- Date: 16–22 November
- Edition: 19th
- Category: Grand Prix
- Draw: 32S / 16D
- Prize money: $89,400
- Surface: Clay / outdoor
- Location: Buenos Aires, Argentina

Champions

Singles
- Guillermo Pérez Roldán

Doubles
- Tomás Carbonell / Sergio Casal
| Buenos Aires Grand Prix |

= 1987 Argentine Open (tennis) =

The 1987 Argentine Open, also known as the Buenos Aires Grand Prix, was a Grand Prix tennis tour tournament held on outdoor clay courts in Buenos Aires, Argentina.

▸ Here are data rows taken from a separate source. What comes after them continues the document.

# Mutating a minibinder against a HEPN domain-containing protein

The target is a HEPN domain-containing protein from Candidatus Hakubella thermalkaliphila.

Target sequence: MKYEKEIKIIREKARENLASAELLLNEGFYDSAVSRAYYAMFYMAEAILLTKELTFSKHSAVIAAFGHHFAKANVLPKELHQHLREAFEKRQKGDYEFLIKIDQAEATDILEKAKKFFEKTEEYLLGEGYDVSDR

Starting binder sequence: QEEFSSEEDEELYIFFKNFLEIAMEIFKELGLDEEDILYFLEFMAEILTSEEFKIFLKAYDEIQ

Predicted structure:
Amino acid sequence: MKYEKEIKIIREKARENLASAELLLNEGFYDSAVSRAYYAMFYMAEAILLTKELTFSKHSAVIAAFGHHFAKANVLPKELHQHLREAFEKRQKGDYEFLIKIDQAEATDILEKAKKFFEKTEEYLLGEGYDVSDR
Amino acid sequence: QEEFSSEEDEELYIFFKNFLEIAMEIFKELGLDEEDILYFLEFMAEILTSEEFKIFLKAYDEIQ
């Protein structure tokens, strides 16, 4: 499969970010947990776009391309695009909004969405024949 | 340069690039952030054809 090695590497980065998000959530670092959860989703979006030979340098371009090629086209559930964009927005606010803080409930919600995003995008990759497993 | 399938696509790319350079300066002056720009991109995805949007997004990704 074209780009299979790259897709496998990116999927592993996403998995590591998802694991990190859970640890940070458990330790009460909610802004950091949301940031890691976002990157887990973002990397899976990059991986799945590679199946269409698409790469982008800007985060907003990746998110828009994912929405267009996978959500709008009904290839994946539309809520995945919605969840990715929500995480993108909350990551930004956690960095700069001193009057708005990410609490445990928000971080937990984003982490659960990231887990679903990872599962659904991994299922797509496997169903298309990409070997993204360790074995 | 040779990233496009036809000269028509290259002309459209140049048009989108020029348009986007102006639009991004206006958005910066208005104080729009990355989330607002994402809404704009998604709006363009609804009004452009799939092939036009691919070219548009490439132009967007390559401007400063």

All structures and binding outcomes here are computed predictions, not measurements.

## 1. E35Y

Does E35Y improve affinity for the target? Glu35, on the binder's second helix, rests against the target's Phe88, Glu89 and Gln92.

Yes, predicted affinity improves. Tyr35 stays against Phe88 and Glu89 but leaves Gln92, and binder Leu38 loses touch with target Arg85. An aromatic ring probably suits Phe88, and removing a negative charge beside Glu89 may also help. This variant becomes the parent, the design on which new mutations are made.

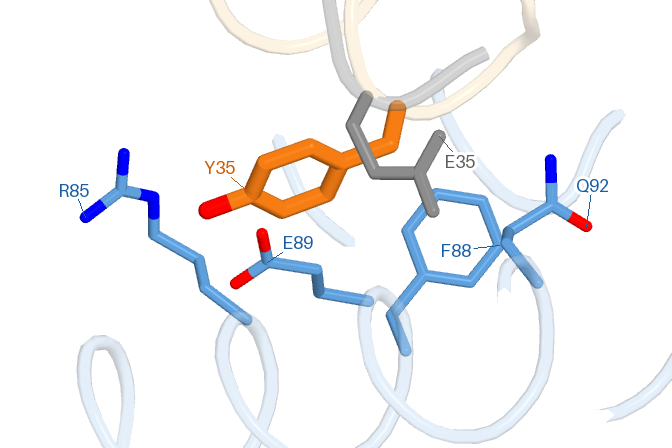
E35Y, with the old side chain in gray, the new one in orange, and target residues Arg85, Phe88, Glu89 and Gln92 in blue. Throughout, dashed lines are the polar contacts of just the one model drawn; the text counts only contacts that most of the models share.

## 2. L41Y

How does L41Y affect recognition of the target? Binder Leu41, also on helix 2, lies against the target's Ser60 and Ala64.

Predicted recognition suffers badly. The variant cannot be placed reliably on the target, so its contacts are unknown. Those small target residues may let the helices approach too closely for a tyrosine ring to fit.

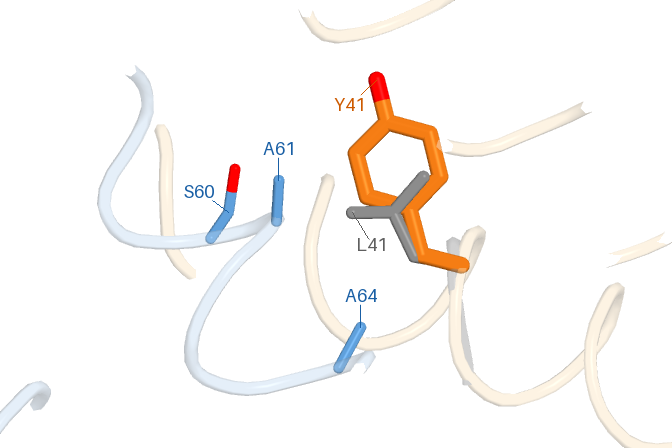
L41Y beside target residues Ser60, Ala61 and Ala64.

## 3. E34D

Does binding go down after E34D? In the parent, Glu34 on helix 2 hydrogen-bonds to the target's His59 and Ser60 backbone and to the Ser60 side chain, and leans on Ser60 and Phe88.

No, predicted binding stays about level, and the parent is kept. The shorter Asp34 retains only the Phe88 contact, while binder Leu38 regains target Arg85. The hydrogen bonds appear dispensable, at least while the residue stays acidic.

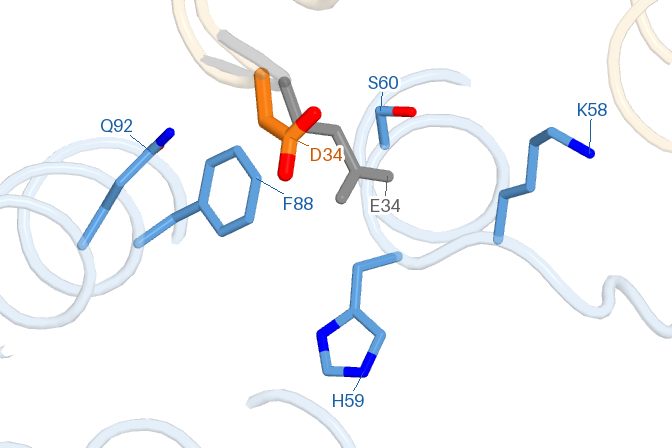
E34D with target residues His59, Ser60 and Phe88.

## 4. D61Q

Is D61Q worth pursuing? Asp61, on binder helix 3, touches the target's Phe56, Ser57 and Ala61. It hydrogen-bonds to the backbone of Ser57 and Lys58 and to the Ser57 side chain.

It was the 19th edition of the tournament and was held from 16 November until 22 November 1987. Second-seeded Guillermo Pérez Roldán won the singles title.

==Finals==
===Singles===

ARG Guillermo Pérez Roldán defeated USA Jay Berger 3–2 (Berger retired)
- It was Perez-Roldan's 3rd title of the year and the 3rd of his career.

===Doubles===

ESP Tomás Carbonell / ESP Sergio Casal defeated USA Jay Berger / ARG Horacio de la Peña by Walkover
- It was Carbonell's only title of the year and the 1st of his career. It was Casal's 7th title of the year and the 16th of his career.